- Robert Cummings in "Bomber's Moon"
- Episode no.: Season 2 Episode 35
- Directed by: John Frankenheimer
- Written by: Rod Serling
- Original air date: May 22, 1958
- Running time: 90 minutes

Guest appearances
- Robert Cummings as Col. Culver; Rip Torn as Lt. Harrison; Hazel Court as Mary Jarvis; Martin Balsam as Capt. Mantell; Larry Gates as Major; J. Pat O'Malley as Pub keeper;

Episode chronology
| ← Previous "Nightmare at Ground Zero" | Next → "Natchez" |

= Bomber's Moon (Playhouse 90) =

"Bomber's Moon" is an American television play broadcast live on May 22, 1958, as part of the CBS television series, Playhouse 90. It is the thirty-fifth episode of the second season of Playhouse 90.

Rod Serling wrote the teleplay about American fliers stationed in England during World War II. John Frankenheimer directed.
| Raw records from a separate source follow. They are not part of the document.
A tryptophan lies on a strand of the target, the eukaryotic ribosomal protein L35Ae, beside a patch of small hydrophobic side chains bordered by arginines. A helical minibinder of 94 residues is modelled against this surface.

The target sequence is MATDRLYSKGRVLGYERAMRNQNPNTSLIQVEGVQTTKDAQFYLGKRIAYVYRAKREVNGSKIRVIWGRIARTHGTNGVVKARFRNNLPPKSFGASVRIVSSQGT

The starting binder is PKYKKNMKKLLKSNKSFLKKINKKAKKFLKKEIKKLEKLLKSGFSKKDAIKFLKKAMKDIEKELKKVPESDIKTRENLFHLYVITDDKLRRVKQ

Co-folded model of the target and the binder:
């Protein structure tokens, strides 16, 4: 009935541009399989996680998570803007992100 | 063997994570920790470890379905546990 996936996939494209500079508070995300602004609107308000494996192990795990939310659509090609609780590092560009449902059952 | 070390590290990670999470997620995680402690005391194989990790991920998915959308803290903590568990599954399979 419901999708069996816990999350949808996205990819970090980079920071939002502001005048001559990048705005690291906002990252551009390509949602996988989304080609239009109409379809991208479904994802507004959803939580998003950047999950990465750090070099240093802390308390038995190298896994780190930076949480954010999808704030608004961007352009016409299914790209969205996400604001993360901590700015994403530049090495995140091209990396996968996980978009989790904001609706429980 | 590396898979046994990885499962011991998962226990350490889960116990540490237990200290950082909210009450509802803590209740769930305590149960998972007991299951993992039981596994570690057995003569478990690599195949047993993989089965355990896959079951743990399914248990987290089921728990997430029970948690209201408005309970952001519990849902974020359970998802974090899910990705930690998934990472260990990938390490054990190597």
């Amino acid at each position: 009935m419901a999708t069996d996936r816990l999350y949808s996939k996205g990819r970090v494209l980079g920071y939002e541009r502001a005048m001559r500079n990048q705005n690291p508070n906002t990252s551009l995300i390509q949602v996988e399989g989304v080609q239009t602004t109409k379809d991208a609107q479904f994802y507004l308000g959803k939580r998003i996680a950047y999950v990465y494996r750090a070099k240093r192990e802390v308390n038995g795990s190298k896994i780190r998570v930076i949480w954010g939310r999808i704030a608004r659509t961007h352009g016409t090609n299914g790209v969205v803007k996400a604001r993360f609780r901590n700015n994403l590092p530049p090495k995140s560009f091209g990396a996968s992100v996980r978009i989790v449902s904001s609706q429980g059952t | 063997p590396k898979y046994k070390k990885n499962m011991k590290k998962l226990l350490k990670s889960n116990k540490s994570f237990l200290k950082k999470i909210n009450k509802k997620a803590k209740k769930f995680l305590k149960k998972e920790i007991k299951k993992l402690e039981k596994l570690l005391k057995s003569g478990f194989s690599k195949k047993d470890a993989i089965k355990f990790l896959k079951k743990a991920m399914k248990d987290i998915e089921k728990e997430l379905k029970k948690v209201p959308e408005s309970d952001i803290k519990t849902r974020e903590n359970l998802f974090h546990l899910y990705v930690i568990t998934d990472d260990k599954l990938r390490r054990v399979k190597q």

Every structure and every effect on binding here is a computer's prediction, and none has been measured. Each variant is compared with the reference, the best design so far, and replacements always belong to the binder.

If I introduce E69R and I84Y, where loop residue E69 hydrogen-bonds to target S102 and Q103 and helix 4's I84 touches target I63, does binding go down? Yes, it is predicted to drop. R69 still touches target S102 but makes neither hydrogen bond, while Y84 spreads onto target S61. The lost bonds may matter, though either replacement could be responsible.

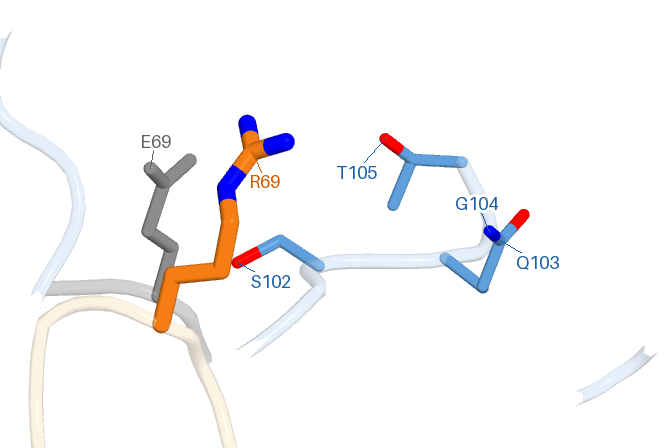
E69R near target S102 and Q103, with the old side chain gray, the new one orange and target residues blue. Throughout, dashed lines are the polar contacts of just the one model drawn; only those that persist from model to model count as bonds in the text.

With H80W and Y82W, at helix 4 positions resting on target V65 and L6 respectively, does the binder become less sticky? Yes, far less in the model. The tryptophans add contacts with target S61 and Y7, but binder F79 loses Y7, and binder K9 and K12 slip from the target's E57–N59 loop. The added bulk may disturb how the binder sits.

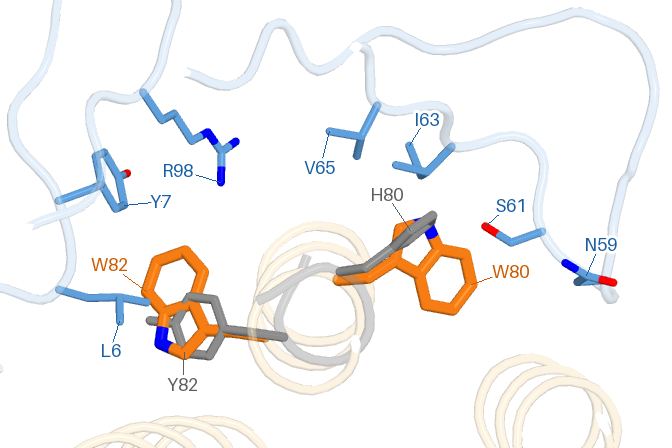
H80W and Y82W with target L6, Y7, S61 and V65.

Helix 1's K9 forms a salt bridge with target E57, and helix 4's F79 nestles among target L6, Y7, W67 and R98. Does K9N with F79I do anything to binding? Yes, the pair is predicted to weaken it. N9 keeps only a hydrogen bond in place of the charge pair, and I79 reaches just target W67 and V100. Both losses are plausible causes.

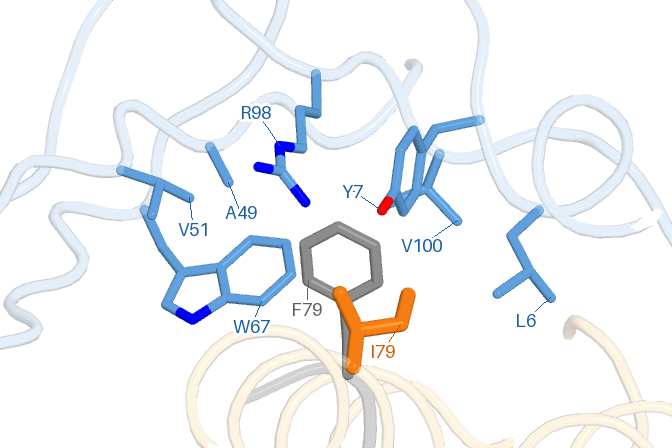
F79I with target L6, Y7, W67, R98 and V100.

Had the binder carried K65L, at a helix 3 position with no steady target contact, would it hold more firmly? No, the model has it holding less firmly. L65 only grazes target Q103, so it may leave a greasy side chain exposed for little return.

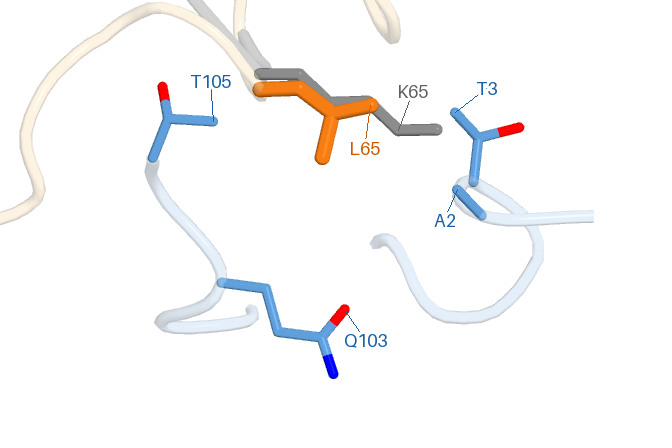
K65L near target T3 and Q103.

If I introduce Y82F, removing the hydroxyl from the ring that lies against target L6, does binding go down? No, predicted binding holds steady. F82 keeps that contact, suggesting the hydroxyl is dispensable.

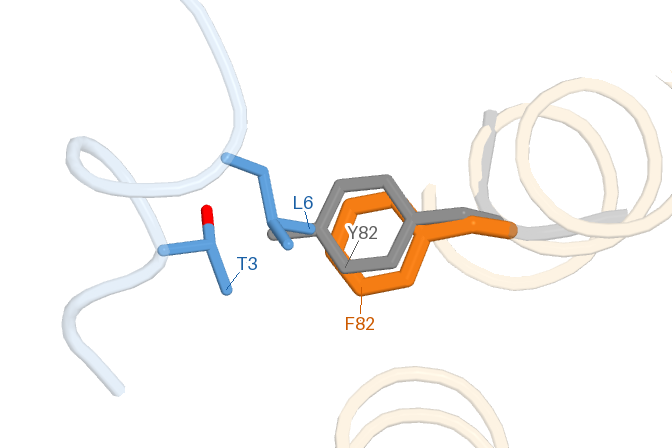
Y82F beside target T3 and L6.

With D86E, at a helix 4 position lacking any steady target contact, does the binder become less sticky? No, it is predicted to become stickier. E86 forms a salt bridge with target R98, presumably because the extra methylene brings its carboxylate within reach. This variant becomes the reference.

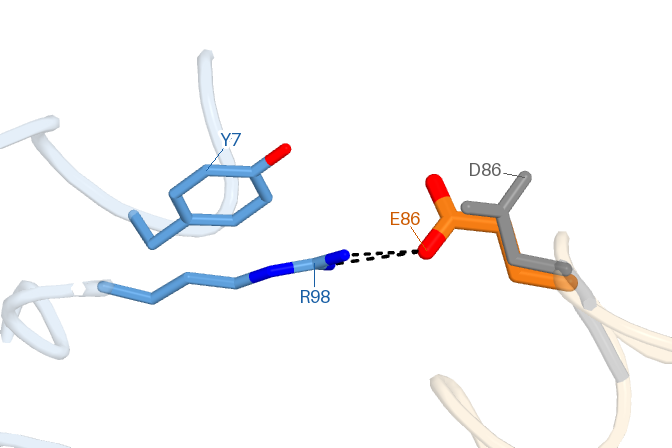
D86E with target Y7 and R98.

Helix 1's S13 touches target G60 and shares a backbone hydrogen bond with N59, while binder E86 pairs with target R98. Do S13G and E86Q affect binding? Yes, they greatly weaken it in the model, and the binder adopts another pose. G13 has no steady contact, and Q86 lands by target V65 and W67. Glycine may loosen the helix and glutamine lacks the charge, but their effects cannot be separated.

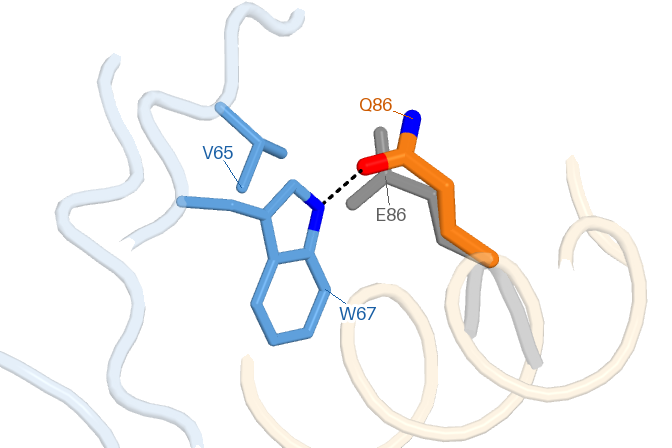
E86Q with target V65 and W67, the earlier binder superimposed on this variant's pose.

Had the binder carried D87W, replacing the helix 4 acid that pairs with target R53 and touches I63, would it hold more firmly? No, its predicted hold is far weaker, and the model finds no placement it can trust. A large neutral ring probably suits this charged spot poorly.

Robert Cummings, Rip Torn, Hazel Court, and Martin Balsam starred.

==Plot==
An American bomber wing is stationed in England during World War II. The commanding officer, Col. Culver, is emotionless. He accuses a young flier of cowardice.

==Cast==

Additionally, Cliff Robertson hosted the show.

==Production==
Martin Manulis was the producer and John Frankenheimer the director. Rod Serling wrote the teleplay.
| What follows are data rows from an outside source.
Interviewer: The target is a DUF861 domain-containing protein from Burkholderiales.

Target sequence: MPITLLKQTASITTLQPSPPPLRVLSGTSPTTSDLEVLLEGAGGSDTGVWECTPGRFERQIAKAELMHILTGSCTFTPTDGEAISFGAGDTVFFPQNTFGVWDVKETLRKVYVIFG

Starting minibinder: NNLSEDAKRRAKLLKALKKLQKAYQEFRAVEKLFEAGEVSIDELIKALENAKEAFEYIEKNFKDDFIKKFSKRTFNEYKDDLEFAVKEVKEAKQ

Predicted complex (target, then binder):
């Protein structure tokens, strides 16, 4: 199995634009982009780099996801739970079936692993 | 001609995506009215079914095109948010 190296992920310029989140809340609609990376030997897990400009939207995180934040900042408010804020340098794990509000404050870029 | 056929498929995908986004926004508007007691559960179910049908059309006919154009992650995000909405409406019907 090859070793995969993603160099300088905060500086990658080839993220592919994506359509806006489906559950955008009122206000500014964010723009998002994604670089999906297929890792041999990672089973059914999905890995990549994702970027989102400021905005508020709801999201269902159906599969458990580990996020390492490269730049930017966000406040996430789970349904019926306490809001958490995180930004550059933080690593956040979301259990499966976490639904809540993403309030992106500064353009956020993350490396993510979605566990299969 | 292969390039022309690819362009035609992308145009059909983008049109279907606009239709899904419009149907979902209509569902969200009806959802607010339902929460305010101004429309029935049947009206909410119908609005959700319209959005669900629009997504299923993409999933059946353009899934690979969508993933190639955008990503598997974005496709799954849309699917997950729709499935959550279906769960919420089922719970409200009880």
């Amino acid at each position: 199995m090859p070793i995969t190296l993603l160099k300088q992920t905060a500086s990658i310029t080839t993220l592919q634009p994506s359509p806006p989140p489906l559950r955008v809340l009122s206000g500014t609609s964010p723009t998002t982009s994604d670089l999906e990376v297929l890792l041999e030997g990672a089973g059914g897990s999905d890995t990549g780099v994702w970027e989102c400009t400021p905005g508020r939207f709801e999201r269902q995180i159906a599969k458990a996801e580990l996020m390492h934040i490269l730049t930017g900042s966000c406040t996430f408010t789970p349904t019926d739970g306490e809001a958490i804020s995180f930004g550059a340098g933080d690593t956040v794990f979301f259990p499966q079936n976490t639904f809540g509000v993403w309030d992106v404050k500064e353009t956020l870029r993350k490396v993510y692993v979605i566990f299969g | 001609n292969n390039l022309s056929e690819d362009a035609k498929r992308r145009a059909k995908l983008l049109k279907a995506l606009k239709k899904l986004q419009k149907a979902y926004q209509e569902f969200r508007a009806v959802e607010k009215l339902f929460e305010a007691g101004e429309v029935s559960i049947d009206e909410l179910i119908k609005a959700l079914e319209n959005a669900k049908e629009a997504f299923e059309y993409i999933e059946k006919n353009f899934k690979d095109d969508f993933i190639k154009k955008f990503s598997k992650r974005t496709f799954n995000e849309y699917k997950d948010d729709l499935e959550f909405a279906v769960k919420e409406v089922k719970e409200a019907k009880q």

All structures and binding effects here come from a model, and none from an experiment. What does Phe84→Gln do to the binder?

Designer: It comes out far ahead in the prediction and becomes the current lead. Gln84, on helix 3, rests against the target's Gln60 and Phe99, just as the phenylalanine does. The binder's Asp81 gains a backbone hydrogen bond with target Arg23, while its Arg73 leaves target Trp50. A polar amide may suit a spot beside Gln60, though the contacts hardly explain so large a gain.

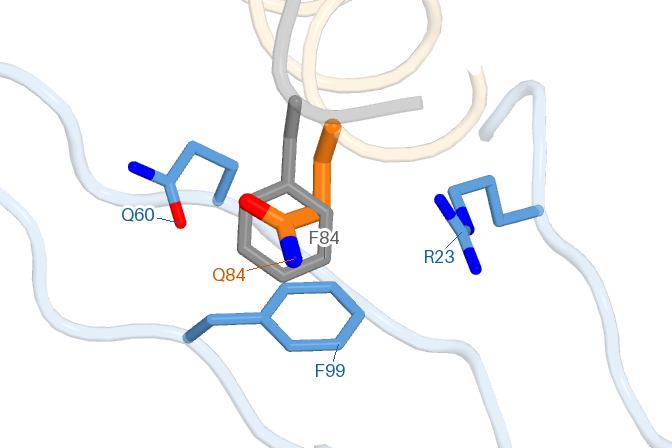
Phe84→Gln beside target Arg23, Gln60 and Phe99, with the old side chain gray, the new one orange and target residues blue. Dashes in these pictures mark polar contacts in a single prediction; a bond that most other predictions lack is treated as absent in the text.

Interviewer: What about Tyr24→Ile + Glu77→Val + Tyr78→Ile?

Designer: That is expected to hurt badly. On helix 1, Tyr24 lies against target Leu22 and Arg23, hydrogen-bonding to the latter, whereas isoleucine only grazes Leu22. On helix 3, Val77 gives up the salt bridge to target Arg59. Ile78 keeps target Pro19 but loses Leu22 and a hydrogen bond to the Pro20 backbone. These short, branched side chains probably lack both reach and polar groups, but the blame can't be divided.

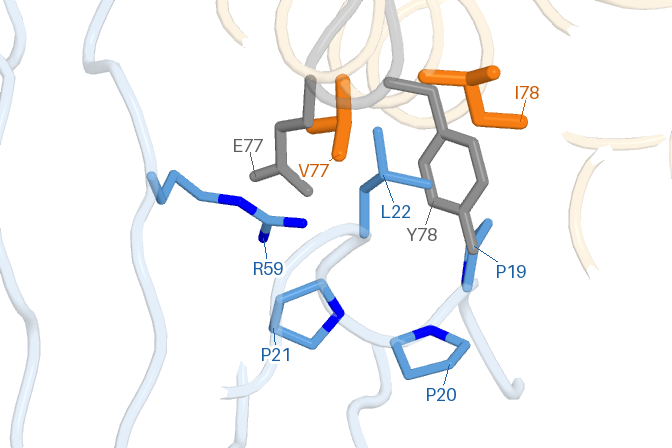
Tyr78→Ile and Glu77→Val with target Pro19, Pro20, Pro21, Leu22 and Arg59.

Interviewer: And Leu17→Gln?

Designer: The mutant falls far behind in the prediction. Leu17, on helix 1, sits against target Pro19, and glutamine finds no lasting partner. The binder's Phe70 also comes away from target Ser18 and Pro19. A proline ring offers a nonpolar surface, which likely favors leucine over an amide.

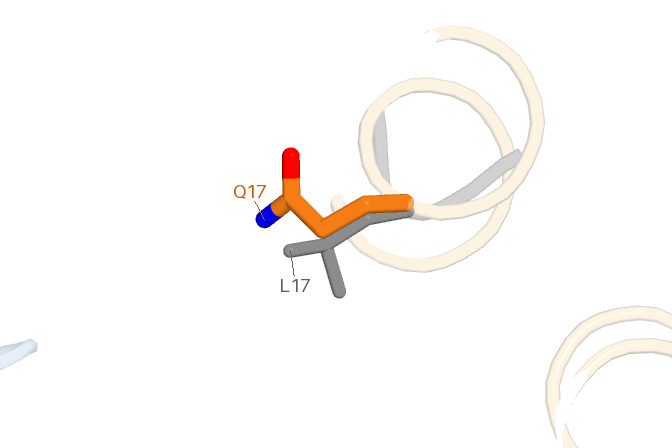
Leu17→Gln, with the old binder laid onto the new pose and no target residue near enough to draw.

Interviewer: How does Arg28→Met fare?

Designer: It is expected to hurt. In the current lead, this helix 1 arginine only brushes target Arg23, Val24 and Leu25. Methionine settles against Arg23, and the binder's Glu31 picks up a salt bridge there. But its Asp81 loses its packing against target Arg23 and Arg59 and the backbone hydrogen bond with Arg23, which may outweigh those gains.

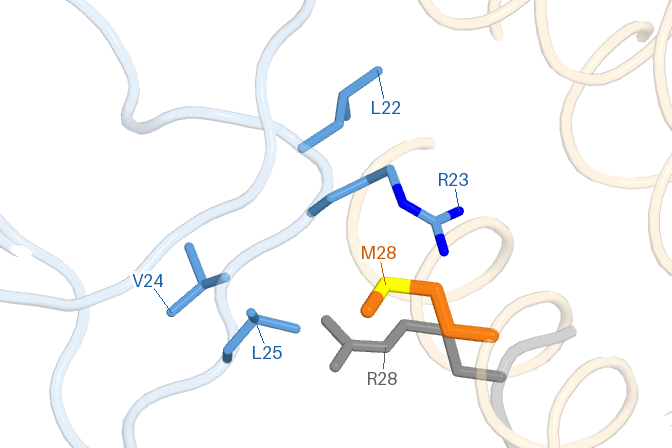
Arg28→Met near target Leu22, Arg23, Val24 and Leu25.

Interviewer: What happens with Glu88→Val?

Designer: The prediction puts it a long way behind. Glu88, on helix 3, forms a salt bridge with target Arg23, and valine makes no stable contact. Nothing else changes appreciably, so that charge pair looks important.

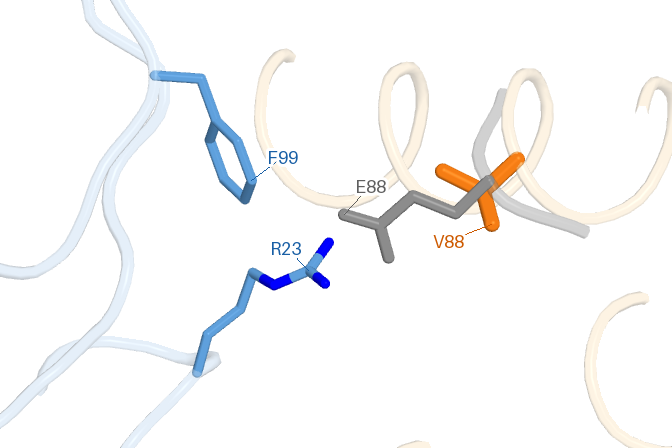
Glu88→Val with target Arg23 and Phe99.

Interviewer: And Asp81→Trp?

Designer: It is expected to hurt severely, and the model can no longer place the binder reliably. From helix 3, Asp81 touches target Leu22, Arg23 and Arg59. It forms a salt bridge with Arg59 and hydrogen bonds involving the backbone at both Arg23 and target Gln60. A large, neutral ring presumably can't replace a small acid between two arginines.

Frankenheimer said of Cummings: "Bobby's a really fine dramatic actor, but people usually associate him only with comedy. Naturally enough I suppose. Directing an actor like this who feels immediately what the script wants and what the director wants makes you love this business."

==Reception==
In The New York Times, John P. Shanley praised Serling's dialogue as "fresh and striking", though occasionally "ornate and labored." He also praised the performances of Cummings, Torn, and Balsam.